= WHAT YOU ARE ASKED TO DO =
Restate exactly, and only, the lines from the one with "Problem. By your" through the end of the data, with both of those end lines kept. Drop any pictures.

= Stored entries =
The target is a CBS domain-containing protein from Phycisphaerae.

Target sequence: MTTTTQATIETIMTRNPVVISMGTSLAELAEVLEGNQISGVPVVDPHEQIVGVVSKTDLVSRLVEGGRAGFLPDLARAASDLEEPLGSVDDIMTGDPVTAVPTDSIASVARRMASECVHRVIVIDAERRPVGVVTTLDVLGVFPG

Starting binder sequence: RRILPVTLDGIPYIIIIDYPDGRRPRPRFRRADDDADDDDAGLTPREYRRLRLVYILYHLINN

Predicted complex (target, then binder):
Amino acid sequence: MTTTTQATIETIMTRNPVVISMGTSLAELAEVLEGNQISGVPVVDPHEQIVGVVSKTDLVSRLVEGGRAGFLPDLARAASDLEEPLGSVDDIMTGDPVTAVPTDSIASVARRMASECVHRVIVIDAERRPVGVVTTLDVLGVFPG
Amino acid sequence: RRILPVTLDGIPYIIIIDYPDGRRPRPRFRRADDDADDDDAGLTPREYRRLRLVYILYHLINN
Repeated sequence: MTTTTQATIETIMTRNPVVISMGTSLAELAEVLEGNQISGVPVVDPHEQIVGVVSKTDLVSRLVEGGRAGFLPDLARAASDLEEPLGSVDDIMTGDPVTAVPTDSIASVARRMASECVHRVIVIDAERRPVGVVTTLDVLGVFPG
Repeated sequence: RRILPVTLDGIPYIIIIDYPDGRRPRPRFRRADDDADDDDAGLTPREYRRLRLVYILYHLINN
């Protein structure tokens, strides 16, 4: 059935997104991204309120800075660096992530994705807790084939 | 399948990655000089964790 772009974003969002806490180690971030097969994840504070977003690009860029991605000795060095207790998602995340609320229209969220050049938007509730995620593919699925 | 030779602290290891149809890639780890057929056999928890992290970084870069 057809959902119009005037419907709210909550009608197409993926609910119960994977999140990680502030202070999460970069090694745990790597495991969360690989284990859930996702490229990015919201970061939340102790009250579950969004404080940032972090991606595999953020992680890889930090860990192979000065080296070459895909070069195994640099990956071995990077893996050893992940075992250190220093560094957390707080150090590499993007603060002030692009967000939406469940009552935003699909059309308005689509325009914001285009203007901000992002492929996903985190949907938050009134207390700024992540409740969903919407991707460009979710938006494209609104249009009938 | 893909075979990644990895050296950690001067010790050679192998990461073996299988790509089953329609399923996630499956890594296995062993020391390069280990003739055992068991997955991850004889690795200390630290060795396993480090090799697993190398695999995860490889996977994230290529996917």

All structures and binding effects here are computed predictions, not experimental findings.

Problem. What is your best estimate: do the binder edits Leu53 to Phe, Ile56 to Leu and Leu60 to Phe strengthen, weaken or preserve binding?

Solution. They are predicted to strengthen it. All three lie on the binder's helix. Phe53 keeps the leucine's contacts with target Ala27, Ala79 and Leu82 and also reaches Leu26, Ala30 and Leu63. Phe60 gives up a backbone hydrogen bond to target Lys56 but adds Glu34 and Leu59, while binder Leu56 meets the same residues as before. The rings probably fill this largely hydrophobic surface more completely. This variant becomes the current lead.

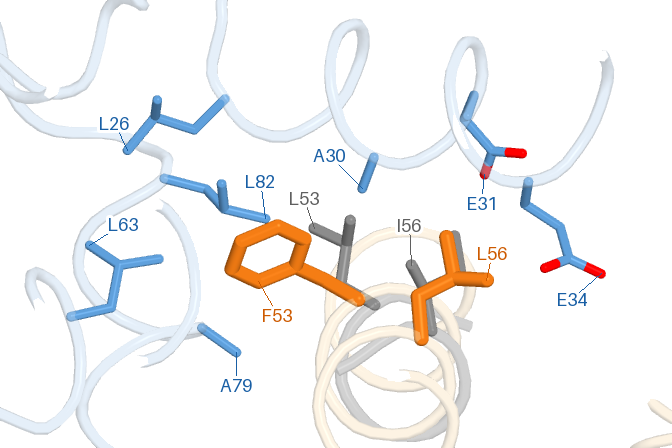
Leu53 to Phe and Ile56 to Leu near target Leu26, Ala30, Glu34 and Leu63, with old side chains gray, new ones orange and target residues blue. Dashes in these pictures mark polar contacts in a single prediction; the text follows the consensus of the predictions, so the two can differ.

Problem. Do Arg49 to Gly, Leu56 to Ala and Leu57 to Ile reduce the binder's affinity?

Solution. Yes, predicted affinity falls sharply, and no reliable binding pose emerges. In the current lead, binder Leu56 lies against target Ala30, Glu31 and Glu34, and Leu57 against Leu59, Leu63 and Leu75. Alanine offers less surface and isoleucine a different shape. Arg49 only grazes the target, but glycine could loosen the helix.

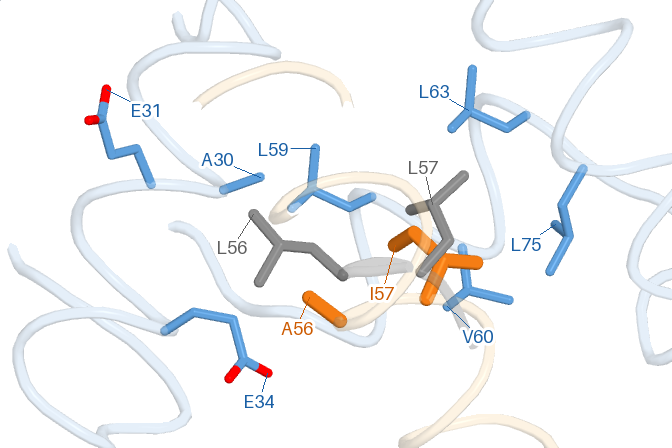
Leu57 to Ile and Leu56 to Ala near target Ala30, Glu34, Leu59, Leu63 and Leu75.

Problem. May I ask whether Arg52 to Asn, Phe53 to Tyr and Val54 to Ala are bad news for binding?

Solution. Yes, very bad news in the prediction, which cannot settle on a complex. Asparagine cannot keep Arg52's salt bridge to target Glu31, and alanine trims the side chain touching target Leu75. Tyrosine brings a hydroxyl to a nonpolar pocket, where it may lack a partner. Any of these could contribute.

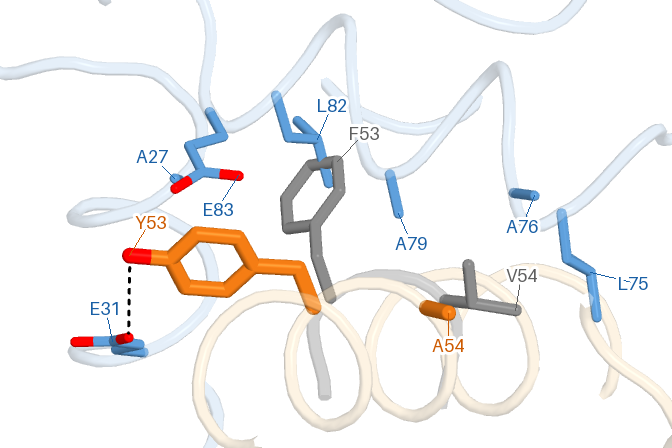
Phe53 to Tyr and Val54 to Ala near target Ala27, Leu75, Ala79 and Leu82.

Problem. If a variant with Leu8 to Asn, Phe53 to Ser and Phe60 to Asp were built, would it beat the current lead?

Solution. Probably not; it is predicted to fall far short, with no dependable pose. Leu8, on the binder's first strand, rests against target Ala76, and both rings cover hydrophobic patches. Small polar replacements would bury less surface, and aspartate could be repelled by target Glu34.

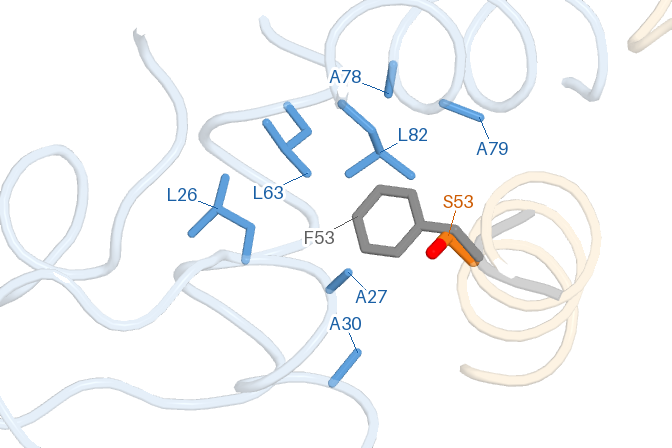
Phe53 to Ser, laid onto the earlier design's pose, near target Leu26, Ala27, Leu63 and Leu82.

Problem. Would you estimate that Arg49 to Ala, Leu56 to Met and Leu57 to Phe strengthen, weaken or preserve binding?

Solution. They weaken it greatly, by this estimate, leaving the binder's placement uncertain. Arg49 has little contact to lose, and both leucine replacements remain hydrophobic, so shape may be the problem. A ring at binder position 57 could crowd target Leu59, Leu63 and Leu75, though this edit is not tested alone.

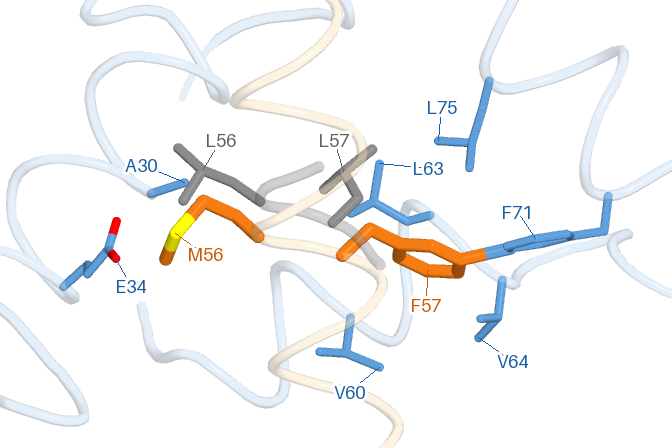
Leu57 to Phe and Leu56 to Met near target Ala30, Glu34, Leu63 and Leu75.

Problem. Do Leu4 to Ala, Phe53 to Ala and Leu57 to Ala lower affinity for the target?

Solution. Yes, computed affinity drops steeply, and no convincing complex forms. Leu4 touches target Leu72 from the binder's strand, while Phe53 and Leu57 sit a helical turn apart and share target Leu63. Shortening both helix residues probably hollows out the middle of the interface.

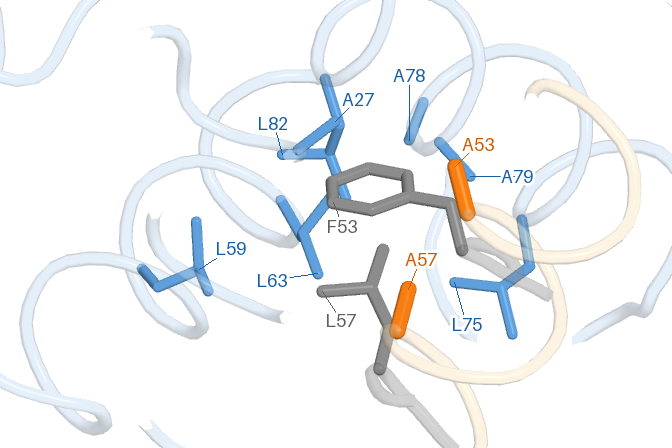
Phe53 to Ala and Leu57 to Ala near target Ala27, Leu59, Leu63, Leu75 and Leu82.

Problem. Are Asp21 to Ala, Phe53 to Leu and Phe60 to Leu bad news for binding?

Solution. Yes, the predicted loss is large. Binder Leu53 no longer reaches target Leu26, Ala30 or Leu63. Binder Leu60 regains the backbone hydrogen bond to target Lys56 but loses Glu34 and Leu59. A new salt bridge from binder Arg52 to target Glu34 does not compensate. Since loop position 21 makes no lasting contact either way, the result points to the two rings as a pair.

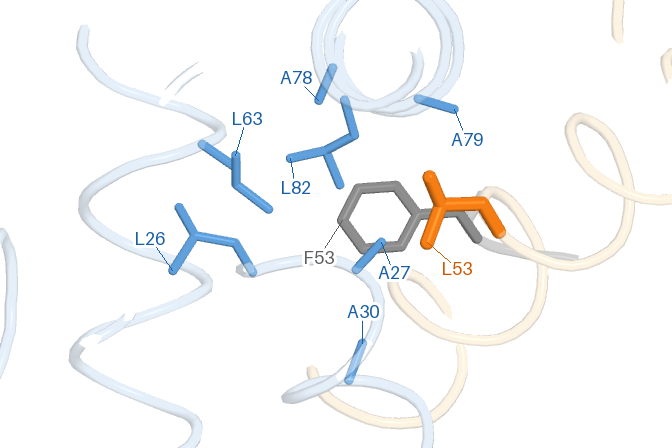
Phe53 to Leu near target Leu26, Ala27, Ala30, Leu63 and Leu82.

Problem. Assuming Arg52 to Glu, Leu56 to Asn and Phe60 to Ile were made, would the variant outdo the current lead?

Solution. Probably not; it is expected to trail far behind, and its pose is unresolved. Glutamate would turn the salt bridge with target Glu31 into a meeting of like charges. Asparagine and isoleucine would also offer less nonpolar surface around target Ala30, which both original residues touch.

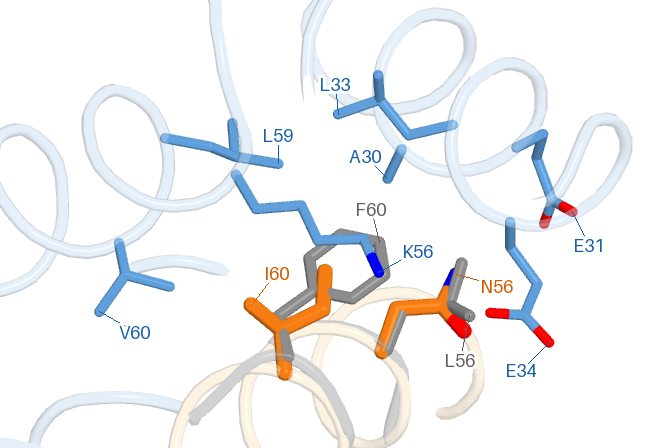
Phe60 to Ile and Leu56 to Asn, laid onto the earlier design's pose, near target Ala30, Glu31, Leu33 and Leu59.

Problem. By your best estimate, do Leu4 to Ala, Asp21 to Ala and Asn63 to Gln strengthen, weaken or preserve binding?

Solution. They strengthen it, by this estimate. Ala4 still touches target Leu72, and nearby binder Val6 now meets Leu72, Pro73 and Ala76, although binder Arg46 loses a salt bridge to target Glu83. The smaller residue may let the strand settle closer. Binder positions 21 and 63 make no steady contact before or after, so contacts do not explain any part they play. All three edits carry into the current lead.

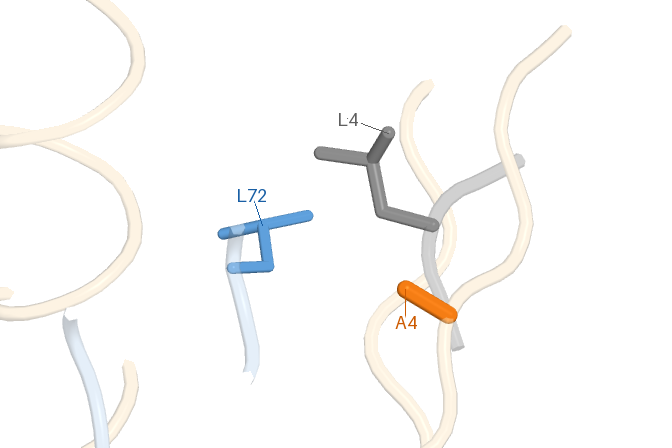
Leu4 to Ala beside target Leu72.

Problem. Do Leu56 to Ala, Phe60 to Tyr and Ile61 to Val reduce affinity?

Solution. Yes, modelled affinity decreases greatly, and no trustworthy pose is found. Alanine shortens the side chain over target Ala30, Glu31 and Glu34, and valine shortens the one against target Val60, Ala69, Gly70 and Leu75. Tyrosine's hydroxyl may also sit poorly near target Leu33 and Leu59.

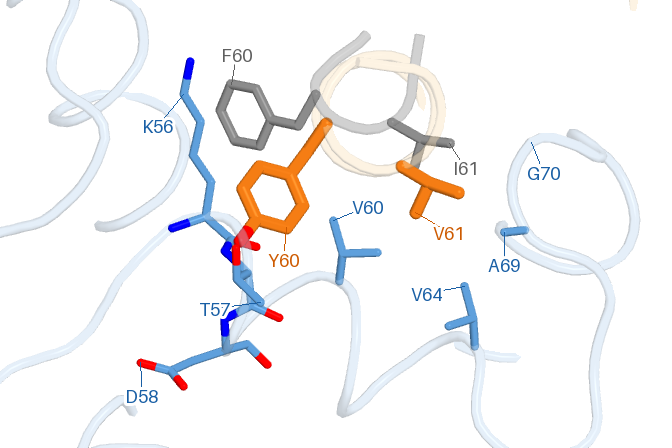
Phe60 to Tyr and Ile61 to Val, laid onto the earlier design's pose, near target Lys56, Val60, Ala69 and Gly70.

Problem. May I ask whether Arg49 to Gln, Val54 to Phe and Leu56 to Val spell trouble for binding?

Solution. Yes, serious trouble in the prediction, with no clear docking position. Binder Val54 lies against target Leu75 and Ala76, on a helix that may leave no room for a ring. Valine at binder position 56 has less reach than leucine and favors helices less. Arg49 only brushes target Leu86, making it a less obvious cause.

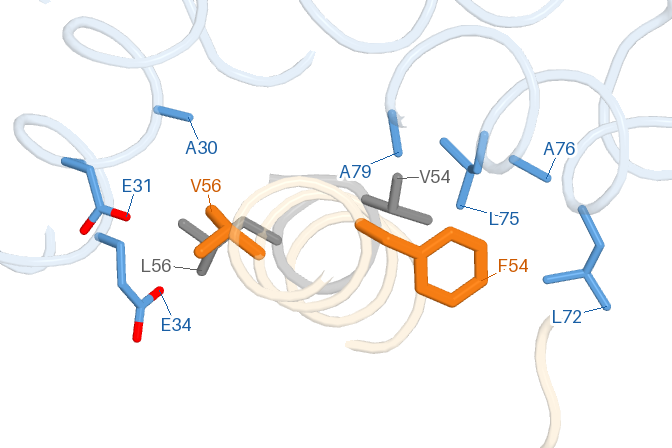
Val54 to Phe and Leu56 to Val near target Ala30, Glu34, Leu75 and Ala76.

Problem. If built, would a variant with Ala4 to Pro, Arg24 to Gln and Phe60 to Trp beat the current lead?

= YOUR SOLUTION =
Problem. By your best estimate, do Leu4 to Ala, Asp21 to Ala and Asn63 to Gln strengthen, weaken or preserve binding?

Solution. They strengthen it, by this estimate. Ala4 still touches target Leu72, and nearby binder Val6 now meets Leu72, Pro73 and Ala76, although binder Arg46 loses a salt bridge to target Glu83. The smaller residue may let the strand settle closer. Binder positions 21 and 63 make no steady contact before or after, so contacts do not explain any part they play. All three edits carry into the current lead.

Leu4 to Ala beside target Leu72.

Problem. Do Leu56 to Ala, Phe60 to Tyr and Ile61 to Val reduce affinity?

Solution. Yes, modelled affinity decreases greatly, and no trustworthy pose is found. Alanine shortens the side chain over target Ala30, Glu31 and Glu34, and valine shortens the one against target Val60, Ala69, Gly70 and Leu75. Tyrosine's hydroxyl may also sit poorly near target Leu33 and Leu59.

Phe60 to Tyr and Ile61 to Val, laid onto the earlier design's pose, near target Lys56, Val60, Ala69 and Gly70.

Problem. May I ask whether Arg49 to Gln, Val54 to Phe and Leu56 to Val spell trouble for binding?

Solution. Yes, serious trouble in the prediction, with no clear docking position. Binder Val54 lies against target Leu75 and Ala76, on a helix that may leave no room for a ring. Valine at binder position 56 has less reach than leucine and favors helices less. Arg49 only brushes target Leu86, making it a less obvious cause.

Val54 to Phe and Leu56 to Val near target Ala30, Glu34, Leu75 and Ala76.

Problem. If built, would a variant with Ala4 to Pro, Arg24 to Gln and Phe60 to Trp beat the current lead?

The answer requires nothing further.